[Source data]
>>>>>
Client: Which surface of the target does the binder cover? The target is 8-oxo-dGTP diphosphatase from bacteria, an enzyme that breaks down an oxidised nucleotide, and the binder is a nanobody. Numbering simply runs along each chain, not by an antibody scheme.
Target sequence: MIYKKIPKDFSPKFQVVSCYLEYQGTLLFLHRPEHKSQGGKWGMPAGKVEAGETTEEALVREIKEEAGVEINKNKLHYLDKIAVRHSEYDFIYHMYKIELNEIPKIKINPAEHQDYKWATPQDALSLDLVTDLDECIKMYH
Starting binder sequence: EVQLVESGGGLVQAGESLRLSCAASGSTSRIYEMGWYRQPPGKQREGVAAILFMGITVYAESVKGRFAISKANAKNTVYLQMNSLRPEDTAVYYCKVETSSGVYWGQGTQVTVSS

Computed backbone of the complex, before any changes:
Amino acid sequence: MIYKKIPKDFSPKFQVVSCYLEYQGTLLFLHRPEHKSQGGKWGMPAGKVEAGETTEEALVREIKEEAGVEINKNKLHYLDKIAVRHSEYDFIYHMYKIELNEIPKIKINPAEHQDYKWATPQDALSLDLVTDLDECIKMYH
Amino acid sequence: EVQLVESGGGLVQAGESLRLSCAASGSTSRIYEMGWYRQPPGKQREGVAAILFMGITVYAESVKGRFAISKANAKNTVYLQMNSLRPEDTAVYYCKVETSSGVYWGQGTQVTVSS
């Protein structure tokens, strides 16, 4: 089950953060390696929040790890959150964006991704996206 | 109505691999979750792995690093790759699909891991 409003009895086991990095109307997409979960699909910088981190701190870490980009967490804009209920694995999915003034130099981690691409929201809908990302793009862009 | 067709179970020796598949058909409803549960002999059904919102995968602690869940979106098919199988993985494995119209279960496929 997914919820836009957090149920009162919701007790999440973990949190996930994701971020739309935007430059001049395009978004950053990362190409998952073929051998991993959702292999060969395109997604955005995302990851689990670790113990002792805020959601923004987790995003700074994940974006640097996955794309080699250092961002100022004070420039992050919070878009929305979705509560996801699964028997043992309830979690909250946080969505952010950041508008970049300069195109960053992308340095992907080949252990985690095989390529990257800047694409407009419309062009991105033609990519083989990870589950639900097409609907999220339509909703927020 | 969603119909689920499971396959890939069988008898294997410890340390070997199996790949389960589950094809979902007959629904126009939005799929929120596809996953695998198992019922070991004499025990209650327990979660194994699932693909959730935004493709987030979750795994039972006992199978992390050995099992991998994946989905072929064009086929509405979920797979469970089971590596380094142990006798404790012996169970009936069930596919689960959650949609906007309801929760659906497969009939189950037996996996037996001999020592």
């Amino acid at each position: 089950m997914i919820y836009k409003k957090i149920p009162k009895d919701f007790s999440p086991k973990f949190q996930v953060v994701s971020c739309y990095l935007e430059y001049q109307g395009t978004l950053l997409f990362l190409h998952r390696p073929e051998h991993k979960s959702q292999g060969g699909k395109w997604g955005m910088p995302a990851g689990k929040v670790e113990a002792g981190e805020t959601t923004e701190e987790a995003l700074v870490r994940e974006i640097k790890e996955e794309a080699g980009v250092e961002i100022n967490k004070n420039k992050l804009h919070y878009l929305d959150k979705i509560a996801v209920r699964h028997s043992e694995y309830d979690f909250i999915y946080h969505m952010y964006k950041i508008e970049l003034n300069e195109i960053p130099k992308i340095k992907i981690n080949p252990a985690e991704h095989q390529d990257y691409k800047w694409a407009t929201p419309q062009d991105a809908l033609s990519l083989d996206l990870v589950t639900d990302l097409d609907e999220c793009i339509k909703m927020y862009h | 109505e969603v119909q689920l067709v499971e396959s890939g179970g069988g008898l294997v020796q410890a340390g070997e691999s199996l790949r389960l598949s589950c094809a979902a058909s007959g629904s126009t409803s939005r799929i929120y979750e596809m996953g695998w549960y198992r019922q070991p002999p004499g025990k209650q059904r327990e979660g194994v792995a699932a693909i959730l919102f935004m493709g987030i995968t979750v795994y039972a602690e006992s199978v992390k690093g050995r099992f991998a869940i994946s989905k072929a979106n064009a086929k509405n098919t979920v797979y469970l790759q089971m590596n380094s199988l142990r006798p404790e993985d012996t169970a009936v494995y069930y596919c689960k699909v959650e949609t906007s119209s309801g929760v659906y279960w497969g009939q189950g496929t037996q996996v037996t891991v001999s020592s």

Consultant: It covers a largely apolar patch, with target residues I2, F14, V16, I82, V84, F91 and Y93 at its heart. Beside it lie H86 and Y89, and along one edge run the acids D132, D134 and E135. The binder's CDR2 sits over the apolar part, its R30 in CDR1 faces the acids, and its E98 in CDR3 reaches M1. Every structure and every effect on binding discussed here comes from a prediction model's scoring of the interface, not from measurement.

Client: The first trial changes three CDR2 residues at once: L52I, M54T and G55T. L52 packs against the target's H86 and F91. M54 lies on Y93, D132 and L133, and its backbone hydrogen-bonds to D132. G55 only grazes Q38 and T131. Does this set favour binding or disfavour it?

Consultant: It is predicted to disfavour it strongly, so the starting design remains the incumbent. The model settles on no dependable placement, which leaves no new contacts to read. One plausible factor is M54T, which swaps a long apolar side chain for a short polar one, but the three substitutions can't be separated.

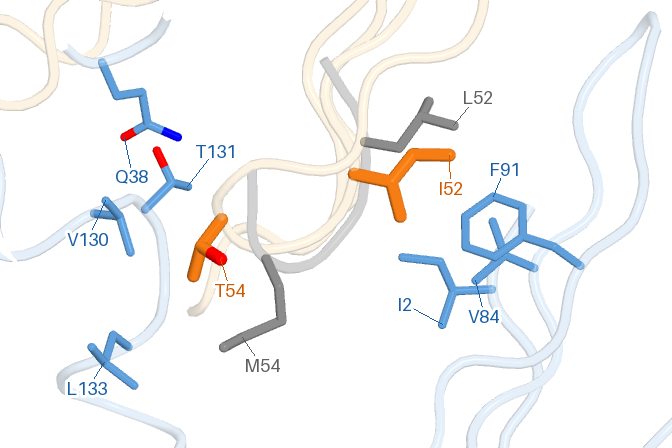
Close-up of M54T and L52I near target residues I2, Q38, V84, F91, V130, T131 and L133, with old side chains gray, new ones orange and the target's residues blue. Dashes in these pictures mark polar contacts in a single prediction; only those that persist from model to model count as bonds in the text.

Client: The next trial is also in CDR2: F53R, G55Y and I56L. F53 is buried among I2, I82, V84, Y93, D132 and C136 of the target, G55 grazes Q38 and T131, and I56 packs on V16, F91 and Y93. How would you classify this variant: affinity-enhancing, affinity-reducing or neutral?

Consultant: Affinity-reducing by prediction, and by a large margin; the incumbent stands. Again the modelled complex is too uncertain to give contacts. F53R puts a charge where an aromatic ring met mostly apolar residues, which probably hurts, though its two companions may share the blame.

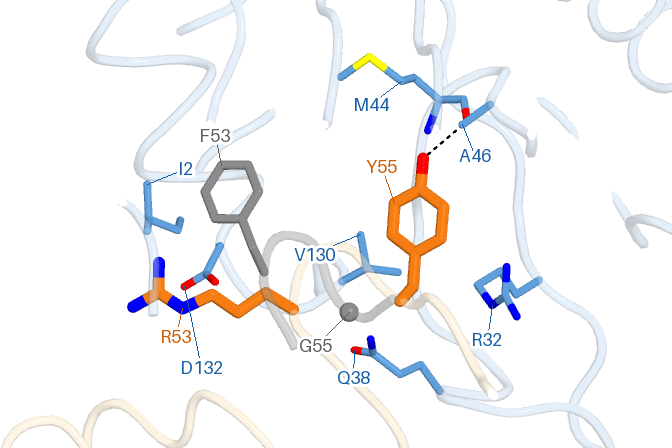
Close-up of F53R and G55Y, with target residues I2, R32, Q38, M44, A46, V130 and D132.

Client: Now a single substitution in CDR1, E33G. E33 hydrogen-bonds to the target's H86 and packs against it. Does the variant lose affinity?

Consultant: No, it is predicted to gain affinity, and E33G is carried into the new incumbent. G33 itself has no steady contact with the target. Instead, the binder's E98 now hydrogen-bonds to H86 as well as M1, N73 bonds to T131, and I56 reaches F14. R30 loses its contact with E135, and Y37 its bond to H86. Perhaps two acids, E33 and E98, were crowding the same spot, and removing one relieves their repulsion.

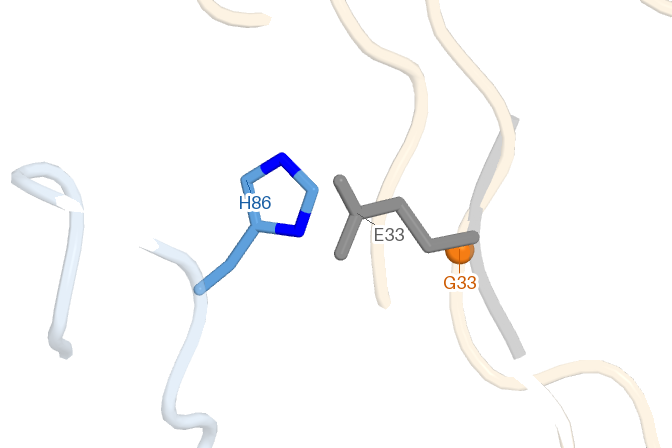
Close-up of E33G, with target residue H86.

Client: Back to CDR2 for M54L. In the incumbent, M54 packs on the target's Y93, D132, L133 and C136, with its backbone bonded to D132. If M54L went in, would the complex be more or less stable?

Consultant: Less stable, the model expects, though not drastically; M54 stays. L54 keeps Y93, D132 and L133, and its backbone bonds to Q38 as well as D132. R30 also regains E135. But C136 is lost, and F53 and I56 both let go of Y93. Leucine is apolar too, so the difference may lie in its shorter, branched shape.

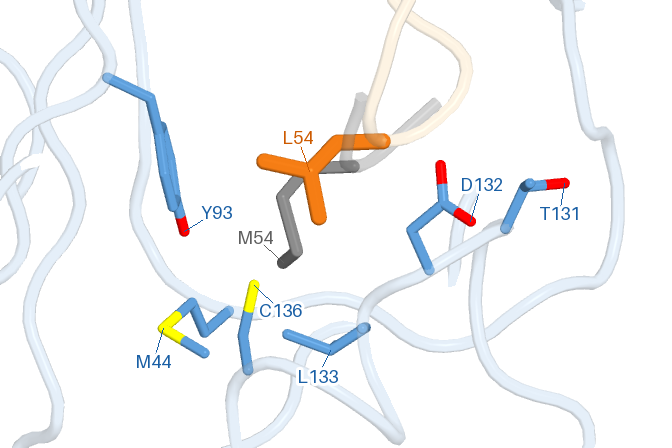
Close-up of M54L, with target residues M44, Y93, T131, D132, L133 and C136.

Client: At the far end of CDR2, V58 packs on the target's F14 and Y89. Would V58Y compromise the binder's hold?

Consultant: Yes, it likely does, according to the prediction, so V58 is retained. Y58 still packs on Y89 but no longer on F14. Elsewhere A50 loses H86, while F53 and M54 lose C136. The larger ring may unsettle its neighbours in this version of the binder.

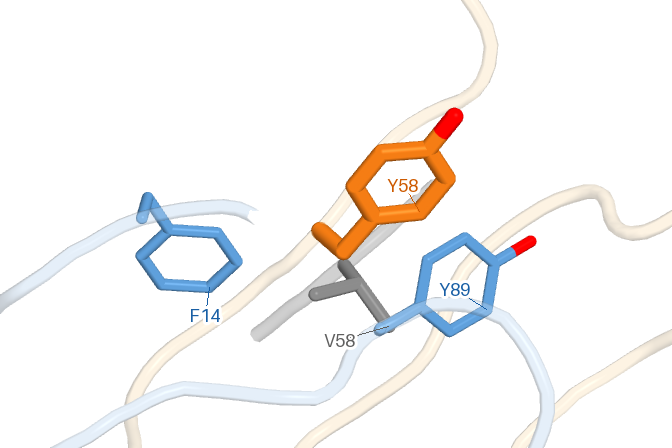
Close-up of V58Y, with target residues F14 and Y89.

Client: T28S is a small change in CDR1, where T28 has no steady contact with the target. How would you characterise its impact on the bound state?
<<<<<
▶ **ABOUT THIS TASK**:
Reproduce only the lines from the line that holds "Consultant: No, it" through the end of the records, exactly as they stand, both ends included and pictures excluded.

▶ **RESPONSE BELOW**:
Consultant: No, it is predicted to gain affinity, and E33G is carried into the new incumbent. G33 itself has no steady contact with the target. Instead, the binder's E98 now hydrogen-bonds to H86 as well as M1, N73 bonds to T131, and I56 reaches F14. R30 loses its contact with E135, and Y37 its bond to H86. Perhaps two acids, E33 and E98, were crowding the same spot, and removing one relieves their repulsion.

Close-up of E33G, with target residue H86.

Client: Back to CDR2 for M54L. In the incumbent, M54 packs on the target's Y93, D132, L133 and C136, with its backbone bonded to D132. If M54L went in, would the complex be more or less stable?

Consultant: Less stable, the model expects, though not drastically; M54 stays. L54 keeps Y93, D132 and L133, and its backbone bonds to Q38 as well as D132. R30 also regains E135. But C136 is lost, and F53 and I56 both let go of Y93. Leucine is apolar too, so the difference may lie in its shorter, branched shape.

Close-up of M54L, with target residues M44, Y93, T131, D132, L133 and C136.

Client: At the far end of CDR2, V58 packs on the target's F14 and Y89. Would V58Y compromise the binder's hold?

Consultant: Yes, it likely does, according to the prediction, so V58 is retained. Y58 still packs on Y89 but no longer on F14. Elsewhere A50 loses H86, while F53 and M54 lose C136. The larger ring may unsettle its neighbours in this version of the binder.

Close-up of V58Y, with target residues F14 and Y89.

Client: T28S is a small change in CDR1, where T28 has no steady contact with the target. How would you characterise its impact on the bound state?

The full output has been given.